Les rapports entre les compagnies pétrolières occidentales et les pays producteurs n’ont jamais été aussi houleux depuis les années 1970 ; le retrait d’Exxon Mobil et de Conoco Phillips du Venezuela, où ces entreprises avaient investi des milliards de dollars, en apporte une nouvelle preuve. Ce durcissement général place les pétroliers face à un choix délicat. Si elles veulent rester dans les pays dotés d’importantes ressources naturelles, les compagnies pétrolières doivent accepter de perdre le contrôle des investissements et de voir baisser leur rentabilité. Un choix qui pourrait être lourd de conséquences pour les sociétés occidentales, qui ont du mal à exploiter de nouvelles réserves, ainsi que pour les insatiables consommateurs de pétrole du monde entier.
Le 26 juin, Exxon et Conoco ont refusé, contrairement à quatre autres compagnies, de céder à l’entreprise publique Petróleos de Venezuela SA (PdVSA) la majorité qu’elles détenaient dans plusieurs projets. PdVSA a quasiment doublé sa participation dans quatre grands projets, pour un total de 31 milliards de dollars [23 milliards d’euros], en la portant à environ 78 %. Le Venezuela n’est pas le seul pays à reprendre en main son secteur énergétique. Depuis quelques mois, soumis à une intense pression réglementaire de la part du Kremlin, BP et Royal Dutch Shell ont cédé le contrôle de lucratifs grands projets sibériens au monopole russe du gaz Gazprom, renforçant ainsi l’emprise du Kremlin sur les immenses réserves énergétiques du pays. Exxon doit aujourd’hui affronter le même genre de difficultés pour son grand projet de champ gazier Sakhaline-1 en Sibérie.

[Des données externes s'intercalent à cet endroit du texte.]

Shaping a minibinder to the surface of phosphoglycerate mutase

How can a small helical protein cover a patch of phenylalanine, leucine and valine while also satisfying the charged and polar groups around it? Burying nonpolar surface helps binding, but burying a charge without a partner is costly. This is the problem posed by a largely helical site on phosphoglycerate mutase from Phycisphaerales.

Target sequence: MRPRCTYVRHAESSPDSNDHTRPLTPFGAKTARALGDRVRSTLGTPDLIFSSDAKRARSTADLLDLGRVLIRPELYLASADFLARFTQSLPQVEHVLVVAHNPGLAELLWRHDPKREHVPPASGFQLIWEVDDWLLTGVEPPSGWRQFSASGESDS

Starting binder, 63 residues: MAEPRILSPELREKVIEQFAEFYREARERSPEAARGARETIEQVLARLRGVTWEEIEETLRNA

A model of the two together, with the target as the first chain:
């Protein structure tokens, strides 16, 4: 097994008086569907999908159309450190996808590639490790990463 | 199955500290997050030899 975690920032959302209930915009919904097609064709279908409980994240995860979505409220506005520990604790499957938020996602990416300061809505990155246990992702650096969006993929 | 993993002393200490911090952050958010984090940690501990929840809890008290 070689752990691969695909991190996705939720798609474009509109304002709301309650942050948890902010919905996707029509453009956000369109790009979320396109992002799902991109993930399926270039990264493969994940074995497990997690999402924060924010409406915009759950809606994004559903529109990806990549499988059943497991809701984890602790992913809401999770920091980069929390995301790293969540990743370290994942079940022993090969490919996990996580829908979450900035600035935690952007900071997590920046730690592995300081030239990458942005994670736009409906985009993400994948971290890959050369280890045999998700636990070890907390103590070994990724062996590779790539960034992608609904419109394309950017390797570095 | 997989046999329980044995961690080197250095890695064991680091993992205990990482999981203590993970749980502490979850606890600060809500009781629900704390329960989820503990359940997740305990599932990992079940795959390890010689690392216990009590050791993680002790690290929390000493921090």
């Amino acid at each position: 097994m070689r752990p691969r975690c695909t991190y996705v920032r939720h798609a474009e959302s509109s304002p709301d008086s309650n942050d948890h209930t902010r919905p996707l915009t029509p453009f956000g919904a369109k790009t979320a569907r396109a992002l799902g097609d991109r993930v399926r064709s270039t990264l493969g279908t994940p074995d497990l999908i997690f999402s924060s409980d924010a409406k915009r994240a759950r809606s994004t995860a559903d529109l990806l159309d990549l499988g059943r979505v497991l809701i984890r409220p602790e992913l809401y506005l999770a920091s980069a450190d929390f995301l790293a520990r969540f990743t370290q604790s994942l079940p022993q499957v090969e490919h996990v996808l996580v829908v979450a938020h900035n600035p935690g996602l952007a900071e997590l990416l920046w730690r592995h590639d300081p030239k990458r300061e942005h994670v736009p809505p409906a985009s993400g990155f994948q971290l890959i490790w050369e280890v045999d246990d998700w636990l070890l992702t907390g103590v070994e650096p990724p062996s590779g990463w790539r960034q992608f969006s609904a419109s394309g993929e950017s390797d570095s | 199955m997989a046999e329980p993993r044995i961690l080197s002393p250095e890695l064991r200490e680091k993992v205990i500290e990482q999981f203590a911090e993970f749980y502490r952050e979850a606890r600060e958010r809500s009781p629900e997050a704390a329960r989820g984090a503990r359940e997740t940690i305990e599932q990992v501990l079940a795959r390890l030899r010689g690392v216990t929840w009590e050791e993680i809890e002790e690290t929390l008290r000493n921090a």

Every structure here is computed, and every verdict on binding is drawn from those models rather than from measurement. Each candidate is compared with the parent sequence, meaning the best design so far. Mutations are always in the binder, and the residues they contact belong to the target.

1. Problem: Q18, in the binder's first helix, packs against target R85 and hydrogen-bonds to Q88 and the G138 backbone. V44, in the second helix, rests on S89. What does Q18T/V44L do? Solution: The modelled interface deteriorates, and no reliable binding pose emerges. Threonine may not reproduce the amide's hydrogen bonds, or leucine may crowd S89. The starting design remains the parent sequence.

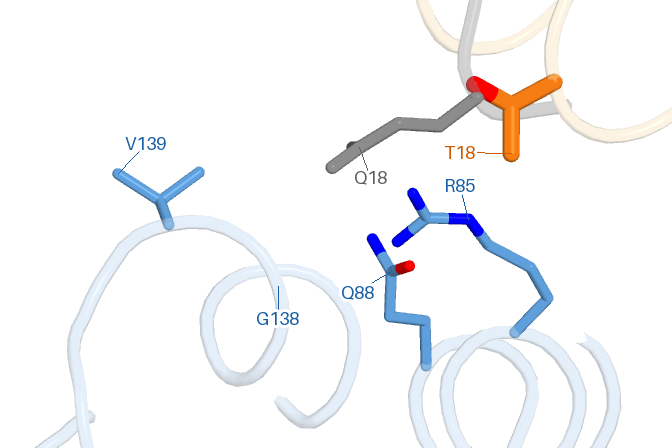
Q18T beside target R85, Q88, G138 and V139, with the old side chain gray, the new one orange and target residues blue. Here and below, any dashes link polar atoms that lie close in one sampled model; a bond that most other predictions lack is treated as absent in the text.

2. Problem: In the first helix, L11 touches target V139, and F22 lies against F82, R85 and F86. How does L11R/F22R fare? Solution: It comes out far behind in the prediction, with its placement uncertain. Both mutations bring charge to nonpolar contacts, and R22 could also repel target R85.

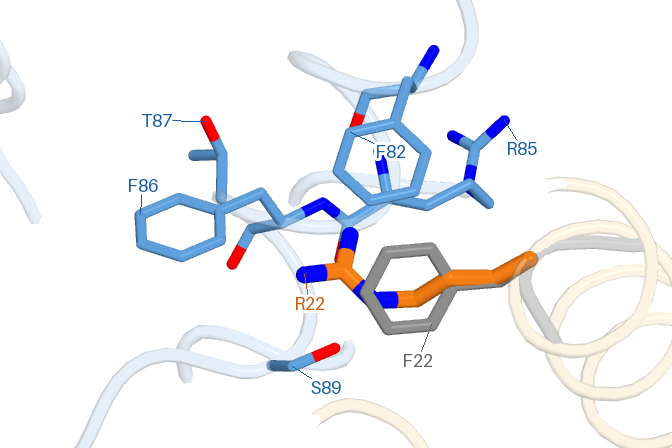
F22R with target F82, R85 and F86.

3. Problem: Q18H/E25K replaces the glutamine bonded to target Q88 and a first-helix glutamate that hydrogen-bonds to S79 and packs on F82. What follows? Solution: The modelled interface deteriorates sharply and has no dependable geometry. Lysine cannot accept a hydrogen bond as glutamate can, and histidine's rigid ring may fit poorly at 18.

Dans un contexte de flambée de la demande pour toutes sortes de produits, de l’énergie aux métaux en passant par les denrées alimentaires, les pays qui disposent d’abondantes ressources naturelles veulent aujourd’hui leur part du gâteau. Ils réexaminent donc les contrats conclus à une époque où les prix des matières premières étaient plus faibles, et où il fallait offrir des conditions généreuses pour attirer les investisseurs occidentaux. La plupart des compagnies pétrolières occidentales ont accepté ces nouvelles règles du jeu. Grâce aux anciens contrats, elles affichent aujourd’hui des profits faramineux, et elles ont donc pu se permettre de rendre une partie de cette manne tout en continuant à gagner de l’argent. D’autant que les occasions d’investir ailleurs sont relativement faibles, nombre de réserves connues de matières premières dans des pays stables et industrialisés ayant déjà été exploitées.